Q. Could HSAs be offered in the Exchange?
A. Yes. An HSA (health savings account) is a savings account that an employer can set up for its individual employees to put aside money pre-tax to pay for high-deductibles. These are regulated by the IRS.
- In 2011, to be a high deductible plan, the deductible must be at least $1,200 for a single person and not more than $5,950, and for a family at least $2,400 and not more than $11,900.
- In 2014, federal law requires all small group plans to limit deductibles to $2000 for an individual and $4000 for a family regardless of whether the plan is purchased inside or outside of the Exchange.
Employers choose whether to offer HSAs to employees and how much to contribute to them. Vermont can neither prohibit nor require employers to contribute. Silver and even gold plans in the individual and small group markets could be high-deductible plans and could be offered in the Exchange.
Q. Has the federal government offered any guidance to states regarding products that can be offered outside the exchange?
A. Yes, but not much.
The ACA states that all plans sold inside and outside the exchange must comply with the same rules regarding essential benefits (which the federal government is now allowing the states to define), cost-sharing levels and deductible limits.
Federal law does not require a market outside the exchange.
Federal law allows non-qualified plans to be sold outside the exchange but the requirements for being qualified have little to do with benefits or cost-sharing, the key components of insurance plan design.
The ACA state that “qualified plans” (the only kind that can sold in an exchange) can also be sold outside, but they must be sold at the same price inside and outside the exchange.
Q. If I’m the employer of a group smaller than one hundred what’s to keep me from dropping coverage and sending my employees to the exchange for a better deal?
A. Nothing. There has never been any legal requirement that an employer offer health insurance coverage to employees other than to complete coverage in a given benefit year or a collective bargaining agreement. If an employer ceases to offer coverage, employees become eligible for tax credits and cost-sharing subsidies in the exchange.
Q. So, when the exchange is up and running, won’t employers be tempted to cease offering health insurance altogether and direct their employees to the exchange?
A. It is possible, and that may be a good thing for employers and employees.

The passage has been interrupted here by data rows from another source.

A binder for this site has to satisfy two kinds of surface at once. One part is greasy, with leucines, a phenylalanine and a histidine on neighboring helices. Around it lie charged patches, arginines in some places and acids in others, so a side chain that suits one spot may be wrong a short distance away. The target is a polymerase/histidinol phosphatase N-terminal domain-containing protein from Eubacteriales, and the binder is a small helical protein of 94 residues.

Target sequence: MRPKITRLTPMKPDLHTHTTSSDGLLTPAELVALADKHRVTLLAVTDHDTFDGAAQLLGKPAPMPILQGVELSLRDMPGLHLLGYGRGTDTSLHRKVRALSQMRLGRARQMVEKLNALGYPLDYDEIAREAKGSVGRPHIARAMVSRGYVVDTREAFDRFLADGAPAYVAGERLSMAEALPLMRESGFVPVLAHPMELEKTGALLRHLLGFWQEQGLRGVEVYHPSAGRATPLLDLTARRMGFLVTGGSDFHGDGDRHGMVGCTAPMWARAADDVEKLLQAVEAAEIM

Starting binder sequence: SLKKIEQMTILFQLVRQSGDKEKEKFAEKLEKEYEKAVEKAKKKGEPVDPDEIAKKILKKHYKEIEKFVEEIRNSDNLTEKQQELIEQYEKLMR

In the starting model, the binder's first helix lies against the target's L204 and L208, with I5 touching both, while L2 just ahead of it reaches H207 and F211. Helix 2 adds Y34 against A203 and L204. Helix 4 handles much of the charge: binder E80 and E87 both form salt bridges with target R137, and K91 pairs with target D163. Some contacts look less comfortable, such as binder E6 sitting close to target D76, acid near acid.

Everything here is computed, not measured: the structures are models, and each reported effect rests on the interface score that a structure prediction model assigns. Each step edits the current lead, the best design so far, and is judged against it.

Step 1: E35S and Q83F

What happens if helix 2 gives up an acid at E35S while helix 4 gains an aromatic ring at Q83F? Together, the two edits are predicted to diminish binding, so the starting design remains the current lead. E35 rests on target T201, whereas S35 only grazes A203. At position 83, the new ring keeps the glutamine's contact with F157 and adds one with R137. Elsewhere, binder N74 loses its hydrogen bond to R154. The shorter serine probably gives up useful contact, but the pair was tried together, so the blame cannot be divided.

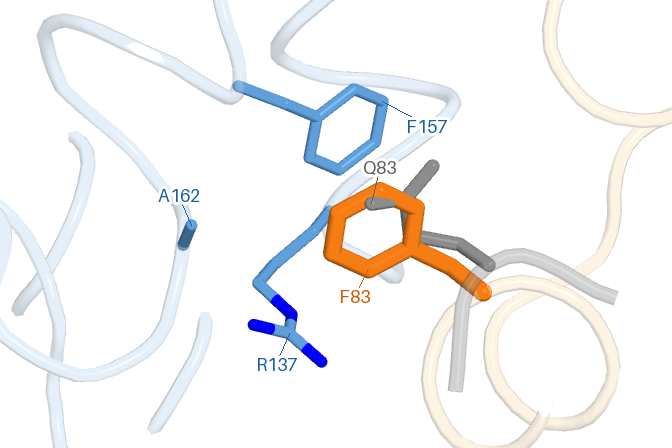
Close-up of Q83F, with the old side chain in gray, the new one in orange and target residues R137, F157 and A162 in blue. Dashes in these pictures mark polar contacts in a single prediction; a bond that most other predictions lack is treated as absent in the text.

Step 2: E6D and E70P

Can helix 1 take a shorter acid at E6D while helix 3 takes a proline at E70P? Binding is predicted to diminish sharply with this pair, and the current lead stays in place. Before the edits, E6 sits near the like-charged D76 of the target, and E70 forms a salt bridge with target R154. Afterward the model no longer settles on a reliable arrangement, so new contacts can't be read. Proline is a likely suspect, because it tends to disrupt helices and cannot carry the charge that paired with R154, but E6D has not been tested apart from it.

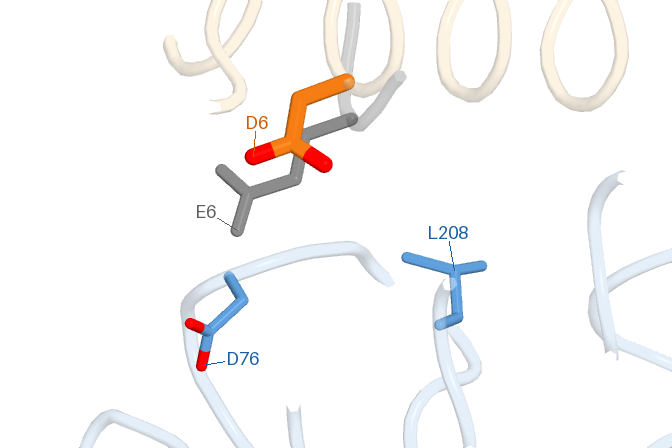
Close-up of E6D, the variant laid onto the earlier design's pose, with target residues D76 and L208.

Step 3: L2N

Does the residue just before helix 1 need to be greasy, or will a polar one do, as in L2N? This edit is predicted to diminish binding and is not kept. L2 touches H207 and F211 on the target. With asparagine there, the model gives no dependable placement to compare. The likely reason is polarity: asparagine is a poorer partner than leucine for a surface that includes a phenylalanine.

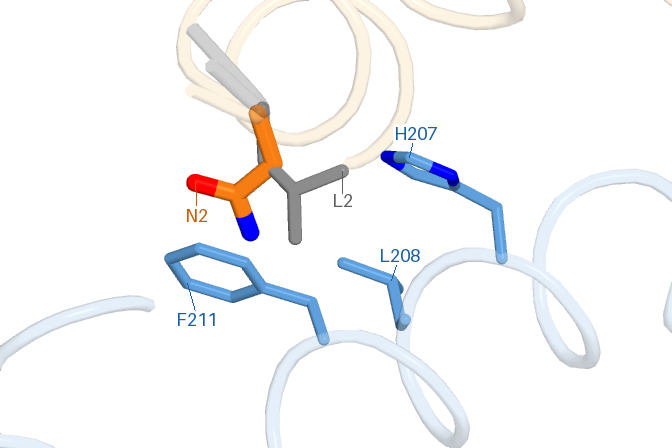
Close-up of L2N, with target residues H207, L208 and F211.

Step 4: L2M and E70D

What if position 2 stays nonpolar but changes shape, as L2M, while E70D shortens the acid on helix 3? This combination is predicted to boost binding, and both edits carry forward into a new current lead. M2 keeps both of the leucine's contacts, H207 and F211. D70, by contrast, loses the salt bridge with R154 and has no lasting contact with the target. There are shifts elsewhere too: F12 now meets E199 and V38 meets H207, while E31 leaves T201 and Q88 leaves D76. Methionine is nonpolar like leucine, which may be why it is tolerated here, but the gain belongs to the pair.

Employers would be relieved of one of their biggest financial burdens, the ever-growing cost of purchasing and managing health insurance benefits. They would also no longer have to do as much paperwork related to employee health benefits. Some employers may wish to drop coverage but continue making a reduced contribution to the cost of employee health insurance by raising salaries.
Affected employees would all be eligible for coverage in the exchange–in many cases more comprehensive coverage than they have today–and would get a significant federal tax credit to offset a part of the cost.
Overall, the combined cost to employers and employees would be reduced. Our challenge will be to create a financing system in 2013 that is equitable for all employees and all non-employees too.
Q. Is there a penalty for an employer that drops employee coverage?
A. There is no penalty for an employer simply because he or she ceases to provider coverage. Beginning in 2014, however, there will be per-employee penalties for all employers with fifty or more employees who require employees to contribute more than 9.5% of salary to the cost of coverage or contribute less than 60% of the cost of covered services or have at least one fulltime employee in the exchange and qualified for a tax credit. It is generally thought that the size of penalties would be smaller than the cost to employers of providing coverage.